Requirement
Filter the records down to the lines that hold the word "structures", and copy each of those lines.

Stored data
##############################
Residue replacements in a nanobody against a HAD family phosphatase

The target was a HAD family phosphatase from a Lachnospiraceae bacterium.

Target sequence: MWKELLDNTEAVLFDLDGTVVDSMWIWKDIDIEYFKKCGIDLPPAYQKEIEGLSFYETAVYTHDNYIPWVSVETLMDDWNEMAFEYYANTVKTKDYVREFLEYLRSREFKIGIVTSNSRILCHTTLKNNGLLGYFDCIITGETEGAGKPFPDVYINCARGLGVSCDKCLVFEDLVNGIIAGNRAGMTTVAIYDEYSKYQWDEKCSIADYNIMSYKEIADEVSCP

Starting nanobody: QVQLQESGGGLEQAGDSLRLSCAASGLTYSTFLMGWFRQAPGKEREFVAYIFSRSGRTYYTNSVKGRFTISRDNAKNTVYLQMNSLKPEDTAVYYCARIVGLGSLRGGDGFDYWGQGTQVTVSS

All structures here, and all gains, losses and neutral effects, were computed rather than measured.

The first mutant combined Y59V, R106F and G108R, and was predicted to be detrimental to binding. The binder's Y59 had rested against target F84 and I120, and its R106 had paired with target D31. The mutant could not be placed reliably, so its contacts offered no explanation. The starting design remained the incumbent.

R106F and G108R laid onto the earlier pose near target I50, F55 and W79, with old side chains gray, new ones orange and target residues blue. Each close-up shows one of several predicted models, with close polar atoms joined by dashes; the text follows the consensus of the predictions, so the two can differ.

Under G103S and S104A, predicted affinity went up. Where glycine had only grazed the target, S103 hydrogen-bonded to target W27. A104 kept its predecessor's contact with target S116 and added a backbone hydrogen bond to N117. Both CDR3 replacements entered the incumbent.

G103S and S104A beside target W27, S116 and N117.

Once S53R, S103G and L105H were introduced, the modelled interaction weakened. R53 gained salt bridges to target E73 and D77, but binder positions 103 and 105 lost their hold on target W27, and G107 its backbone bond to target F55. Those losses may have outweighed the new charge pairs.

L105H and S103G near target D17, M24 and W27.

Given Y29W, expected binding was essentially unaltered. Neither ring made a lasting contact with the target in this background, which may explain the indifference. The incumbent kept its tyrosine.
##############################
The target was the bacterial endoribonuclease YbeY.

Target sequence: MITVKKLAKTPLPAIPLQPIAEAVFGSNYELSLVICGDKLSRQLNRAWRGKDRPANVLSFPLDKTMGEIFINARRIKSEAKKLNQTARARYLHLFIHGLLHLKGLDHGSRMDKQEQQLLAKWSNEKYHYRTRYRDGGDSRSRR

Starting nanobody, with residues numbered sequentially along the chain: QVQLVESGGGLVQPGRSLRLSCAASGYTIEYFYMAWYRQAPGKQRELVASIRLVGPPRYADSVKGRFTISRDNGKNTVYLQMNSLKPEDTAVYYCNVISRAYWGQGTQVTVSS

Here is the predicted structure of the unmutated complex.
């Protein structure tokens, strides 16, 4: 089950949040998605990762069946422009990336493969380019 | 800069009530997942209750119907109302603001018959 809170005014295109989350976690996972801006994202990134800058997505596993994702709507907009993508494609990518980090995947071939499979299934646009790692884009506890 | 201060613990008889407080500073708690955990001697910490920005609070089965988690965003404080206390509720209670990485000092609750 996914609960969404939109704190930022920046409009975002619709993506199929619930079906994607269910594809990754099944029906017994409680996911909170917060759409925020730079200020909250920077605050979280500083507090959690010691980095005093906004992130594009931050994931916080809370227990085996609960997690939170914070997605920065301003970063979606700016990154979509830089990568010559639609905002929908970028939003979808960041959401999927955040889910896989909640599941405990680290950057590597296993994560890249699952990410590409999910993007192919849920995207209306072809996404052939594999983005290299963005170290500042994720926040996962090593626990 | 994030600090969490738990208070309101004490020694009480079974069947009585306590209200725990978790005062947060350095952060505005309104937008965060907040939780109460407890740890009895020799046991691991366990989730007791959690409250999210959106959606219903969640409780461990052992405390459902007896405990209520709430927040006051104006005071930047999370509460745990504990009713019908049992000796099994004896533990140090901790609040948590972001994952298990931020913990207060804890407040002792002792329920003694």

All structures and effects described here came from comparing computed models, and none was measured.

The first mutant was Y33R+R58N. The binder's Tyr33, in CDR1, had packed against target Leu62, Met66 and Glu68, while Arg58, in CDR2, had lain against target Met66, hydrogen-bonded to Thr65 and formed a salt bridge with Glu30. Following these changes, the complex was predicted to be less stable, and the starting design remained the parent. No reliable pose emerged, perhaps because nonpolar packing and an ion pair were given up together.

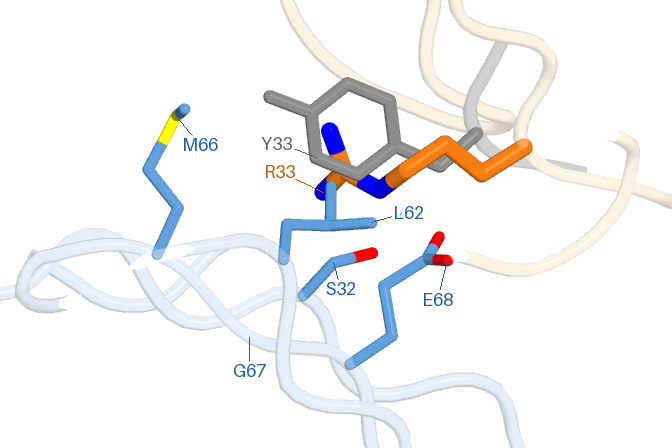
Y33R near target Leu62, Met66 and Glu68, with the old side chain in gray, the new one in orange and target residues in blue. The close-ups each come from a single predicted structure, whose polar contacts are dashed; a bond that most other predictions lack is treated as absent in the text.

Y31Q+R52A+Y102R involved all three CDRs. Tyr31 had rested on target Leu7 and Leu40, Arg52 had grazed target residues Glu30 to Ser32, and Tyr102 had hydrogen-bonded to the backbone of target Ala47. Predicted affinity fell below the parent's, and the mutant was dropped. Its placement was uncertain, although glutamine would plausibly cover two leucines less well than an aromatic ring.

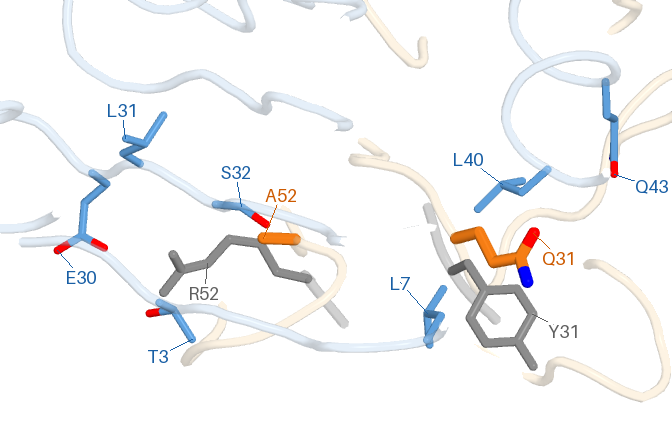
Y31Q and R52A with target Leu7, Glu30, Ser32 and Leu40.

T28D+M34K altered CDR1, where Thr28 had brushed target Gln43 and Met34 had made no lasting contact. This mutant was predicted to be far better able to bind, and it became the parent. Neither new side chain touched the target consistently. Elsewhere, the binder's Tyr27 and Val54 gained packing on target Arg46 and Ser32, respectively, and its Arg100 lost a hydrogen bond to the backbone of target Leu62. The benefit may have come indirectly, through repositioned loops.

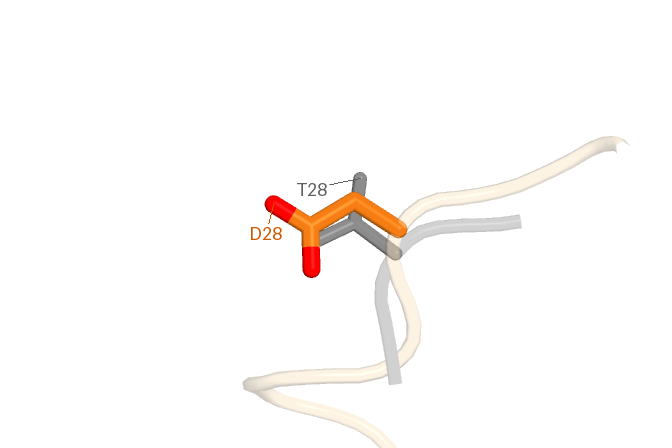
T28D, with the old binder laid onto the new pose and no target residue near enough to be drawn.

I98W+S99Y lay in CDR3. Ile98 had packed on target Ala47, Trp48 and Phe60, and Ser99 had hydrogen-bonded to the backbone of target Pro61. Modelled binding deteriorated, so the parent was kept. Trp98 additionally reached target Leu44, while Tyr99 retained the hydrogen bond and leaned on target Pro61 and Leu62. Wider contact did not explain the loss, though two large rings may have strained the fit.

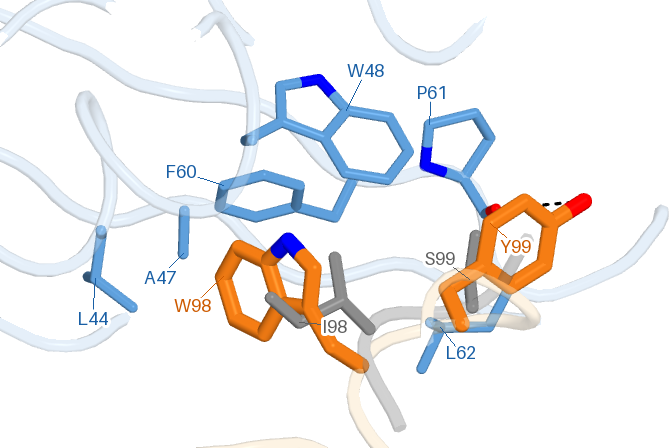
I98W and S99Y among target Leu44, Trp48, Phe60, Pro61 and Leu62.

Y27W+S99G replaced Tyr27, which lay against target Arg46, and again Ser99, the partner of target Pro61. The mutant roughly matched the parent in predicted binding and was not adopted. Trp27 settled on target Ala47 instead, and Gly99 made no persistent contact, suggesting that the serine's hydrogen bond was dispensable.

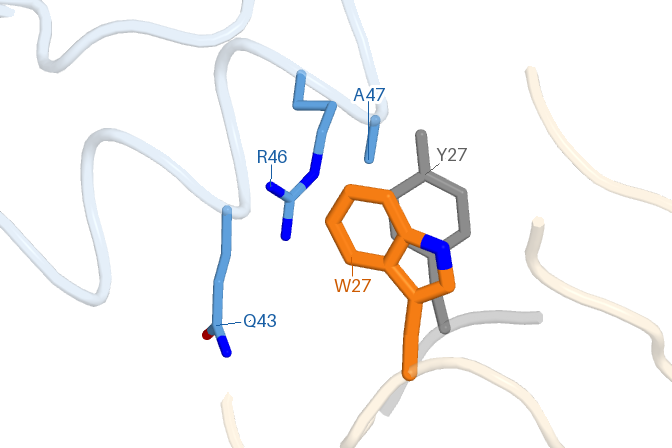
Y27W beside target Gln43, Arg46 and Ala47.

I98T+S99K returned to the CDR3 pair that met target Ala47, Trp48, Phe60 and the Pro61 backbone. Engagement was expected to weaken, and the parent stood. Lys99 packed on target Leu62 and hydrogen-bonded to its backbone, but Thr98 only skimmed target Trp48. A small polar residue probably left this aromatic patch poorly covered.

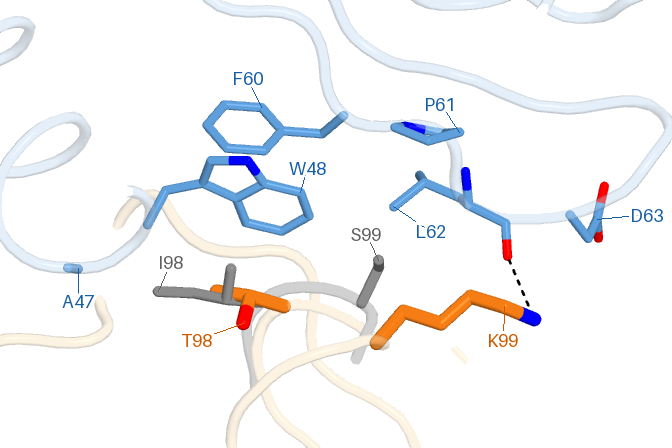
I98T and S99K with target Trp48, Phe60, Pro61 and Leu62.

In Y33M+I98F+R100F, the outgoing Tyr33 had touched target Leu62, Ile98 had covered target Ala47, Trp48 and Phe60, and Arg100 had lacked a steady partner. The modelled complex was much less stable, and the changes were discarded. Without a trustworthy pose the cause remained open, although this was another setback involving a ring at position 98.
##############################
Result
All structures here, and all gains, losses and neutral effects, were computed rather than measured.
All structures and effects described here came from comparing computed models, and none was measured.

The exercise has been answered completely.